Так он сказал и сделал руками широкий жест, словно чертил круги над столом, и белый шрам на его лбу внезапно побагровел, как это случается всегда, когда Шейнфельд бледнеет.

— Ты еще мал, майн кинд, но ты вырастешь, и выучишься, и поймешь, что у любви есть свои правила. И лучше, если ты узнаешь эти правила от своего отца, тогда тебе не придется потом самому страдать из-за любви. А зачем еще мальчику отец? Чтобы он учился на папиных неприятностях, а не на своих собственных. Почему все мы, дети Израиля, — сыновья праотца нашего Якова? Чтобы мы все учились от его любви. Люди еще наговорят тебе много слов про любовь. Первым делом они скажут тебе, что это происходит только между двумя людьми и больше никого не касается. Нет, Зейде, это для хорошей ненависти нужны двое, а для любви достаточно даже одного человека. И даже одной мелочи достаточно для любви, как я тебе уже говорил раньше. И когда-нибудь, когда ты влюбишься в женщину из-за такой мелочи, скажем, из-за ее глаз, придет к тебе какой-нибудь человек и скажет тебе так: «Ты влюбился в нее из-за глаз, но ведь жить тебе придется со всей женщиной». Нет, Зейде, если ты влюбился в глаза, то и жить ты будешь с глазами, а вся остальная женщина будет для тебя как шкаф для платья.

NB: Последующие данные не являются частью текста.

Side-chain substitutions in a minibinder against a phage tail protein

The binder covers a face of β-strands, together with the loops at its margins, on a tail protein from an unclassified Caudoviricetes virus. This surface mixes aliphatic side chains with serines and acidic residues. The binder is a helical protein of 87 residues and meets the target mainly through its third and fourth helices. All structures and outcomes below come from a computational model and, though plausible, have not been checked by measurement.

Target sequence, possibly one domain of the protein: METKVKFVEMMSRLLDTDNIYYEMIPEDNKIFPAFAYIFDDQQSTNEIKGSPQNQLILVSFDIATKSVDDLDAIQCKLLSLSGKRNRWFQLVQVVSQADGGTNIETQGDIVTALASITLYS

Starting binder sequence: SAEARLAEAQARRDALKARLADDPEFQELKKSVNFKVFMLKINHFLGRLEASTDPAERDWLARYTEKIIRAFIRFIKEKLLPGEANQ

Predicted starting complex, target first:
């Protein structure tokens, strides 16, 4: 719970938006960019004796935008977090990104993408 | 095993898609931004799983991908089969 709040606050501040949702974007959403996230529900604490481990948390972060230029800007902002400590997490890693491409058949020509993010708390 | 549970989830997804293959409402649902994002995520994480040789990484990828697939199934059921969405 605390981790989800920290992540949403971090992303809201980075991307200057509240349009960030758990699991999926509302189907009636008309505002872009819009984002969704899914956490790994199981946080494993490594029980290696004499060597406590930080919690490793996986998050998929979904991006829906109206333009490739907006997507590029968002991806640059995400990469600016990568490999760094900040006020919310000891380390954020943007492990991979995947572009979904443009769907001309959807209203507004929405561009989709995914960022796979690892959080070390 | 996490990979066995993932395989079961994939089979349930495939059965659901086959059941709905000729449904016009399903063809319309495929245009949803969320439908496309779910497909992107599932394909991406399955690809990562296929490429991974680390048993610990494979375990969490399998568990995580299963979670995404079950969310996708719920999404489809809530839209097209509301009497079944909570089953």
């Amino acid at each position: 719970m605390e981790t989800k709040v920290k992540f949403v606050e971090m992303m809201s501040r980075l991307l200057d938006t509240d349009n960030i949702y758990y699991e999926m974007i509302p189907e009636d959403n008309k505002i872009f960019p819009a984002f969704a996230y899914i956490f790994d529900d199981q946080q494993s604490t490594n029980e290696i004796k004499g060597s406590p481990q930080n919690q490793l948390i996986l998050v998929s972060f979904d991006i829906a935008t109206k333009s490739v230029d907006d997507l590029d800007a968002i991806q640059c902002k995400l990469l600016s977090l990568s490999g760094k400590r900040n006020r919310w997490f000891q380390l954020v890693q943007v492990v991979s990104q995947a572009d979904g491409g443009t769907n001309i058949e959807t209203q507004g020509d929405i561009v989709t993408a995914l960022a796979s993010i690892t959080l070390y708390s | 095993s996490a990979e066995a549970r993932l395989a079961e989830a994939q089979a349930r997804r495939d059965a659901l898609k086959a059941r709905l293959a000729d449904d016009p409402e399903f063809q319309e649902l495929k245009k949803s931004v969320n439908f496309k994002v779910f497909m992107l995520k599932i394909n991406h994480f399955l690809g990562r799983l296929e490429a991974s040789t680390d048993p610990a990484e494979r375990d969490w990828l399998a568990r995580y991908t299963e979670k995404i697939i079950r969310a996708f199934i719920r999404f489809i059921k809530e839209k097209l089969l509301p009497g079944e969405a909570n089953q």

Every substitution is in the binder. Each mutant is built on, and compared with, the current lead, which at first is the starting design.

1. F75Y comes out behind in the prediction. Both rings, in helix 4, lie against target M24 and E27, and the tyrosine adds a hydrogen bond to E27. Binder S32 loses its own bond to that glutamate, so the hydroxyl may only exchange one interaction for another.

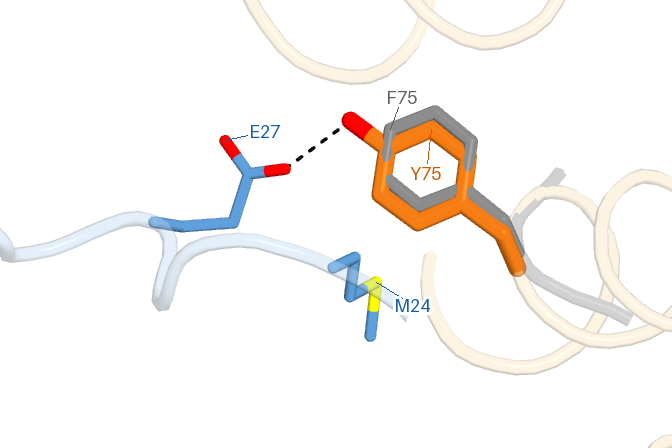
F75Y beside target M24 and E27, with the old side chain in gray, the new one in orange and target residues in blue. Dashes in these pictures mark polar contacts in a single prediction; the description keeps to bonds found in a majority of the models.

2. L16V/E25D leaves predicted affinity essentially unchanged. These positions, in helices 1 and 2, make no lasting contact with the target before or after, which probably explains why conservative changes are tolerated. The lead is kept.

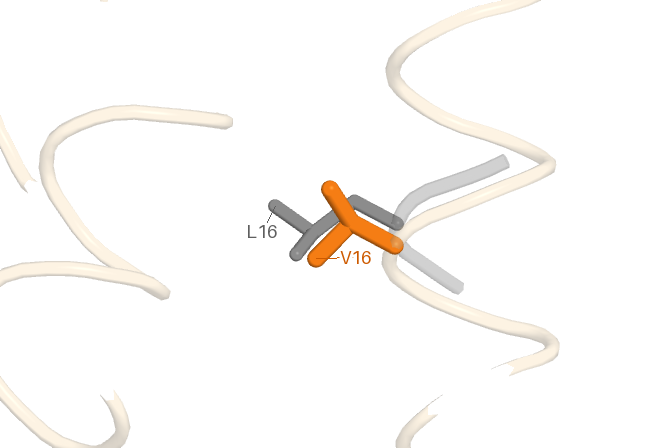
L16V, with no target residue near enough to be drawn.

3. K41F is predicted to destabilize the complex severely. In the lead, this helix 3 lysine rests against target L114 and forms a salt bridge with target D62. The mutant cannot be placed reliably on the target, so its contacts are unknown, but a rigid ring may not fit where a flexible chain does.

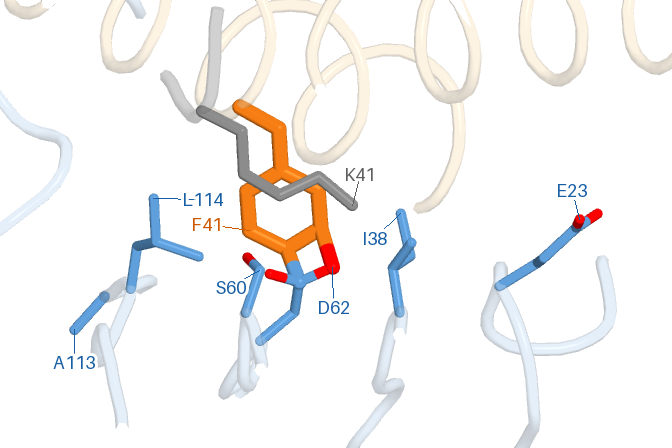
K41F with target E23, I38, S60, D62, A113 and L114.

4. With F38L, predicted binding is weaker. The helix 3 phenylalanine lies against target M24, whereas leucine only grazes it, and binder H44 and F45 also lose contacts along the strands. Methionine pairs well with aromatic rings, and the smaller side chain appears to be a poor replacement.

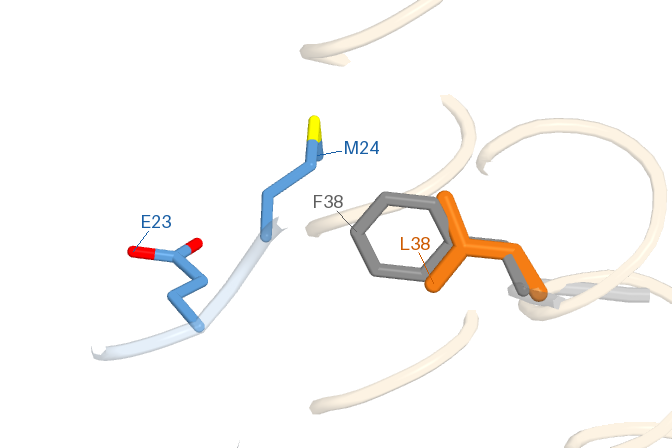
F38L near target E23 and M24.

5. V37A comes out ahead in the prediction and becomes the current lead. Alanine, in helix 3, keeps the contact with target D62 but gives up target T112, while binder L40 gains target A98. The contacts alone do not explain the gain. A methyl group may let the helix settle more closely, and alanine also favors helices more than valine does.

Он опустил глаза, заметив мой недоуменный взгляд. Его рука перестала барабанить по столу, но рот продолжал говорить:

— Эти вещи даже Бог не понимает. Еврейский Бог, он очень хорошо понимает одиночество, но любовь он не понимает совсем. Наш Господь единый, он такой единый, что Он совсем один на небе, без детей, без друзей, без врагов, но хуже всего — без женщины, так Он там просто сходит с ума от такого одиночества, и поэтому Он нас тоже сводит с ума и называет Израиль блудницей, и девственницей, и невестой, и всякими другими словами, которыми глупый мужчина называет женщину. А женщина, она совсем не это, она всего-навсего обыкновенная плоть и кровь. Как жаль, что я только сейчас это понял. Может быть, если бы я понимал это уже тогда, если бы я понимал, что любовь — это дело ума, а не сердца, что это дело не мечты и безумия, а правил и законов, я бы больше преуспел в своей жизни. Но ведь понять, Зейде, — это одно, а преуспеть — это совсем другое. Чтобы один мужчина сумел заполучить ту единственную женщину, которую он действительно хочет, для этого кто-то должен управлять всем миром, и все части мира должны для этого сдвинуться и сложиться как нужно. Потому что ничто не случается само по себе. Иногда человек тонет в вади здесь, в Стране Израиля, чтобы в Америке кто-то другой выиграл деньги в карты, а иногда дождевое облако идет всю дорогу от Европы до нас, чтобы здесь мужчина и женщина были вместе в грозовую ночь, и если кто-нибудь кончает с собой, это значит, что кому-то другому очень-очень нужно, чтобы он умер, а когда ворона каркает, кто-то слышит этот ее крик И когда я увидел Юдит, как она едет себе в коляске, и эта коляска плыла так медленно-медленно с той вот стороны, а солнце светило вот с этой, и я посмотрел на нее и сразу понял: это та женщина, которую мои глаза могут поднять с земли, они могут ее поднять и принести ко мне. В стране Индии есть такие люди, они могут сдвинуть чашку на столе, просто посмотрев на нее глазами, одним только взглядом. Ты знал об этом, Зейде? Я читал об этом в детской газете у нашего Деревенского Папиша. Этот Папиш, он сохранил у себя все старые газеты. Там, в этой Индии, есть такие люди, факиры, они совсем не чувствуют боль, они могут остановить свое дыхание и сердце, и могут глазами подвинуть чашку на столе куда захотят, направо или налево. Чтоб я так был здоров, Зейде, — одними глазами! Направо и налево. Налево и направо. Вот так они ее двигают. А сдвинуть чашку, чтобы ты знал, Зейде, чашку намного труднее сдвинуть, чем женщину.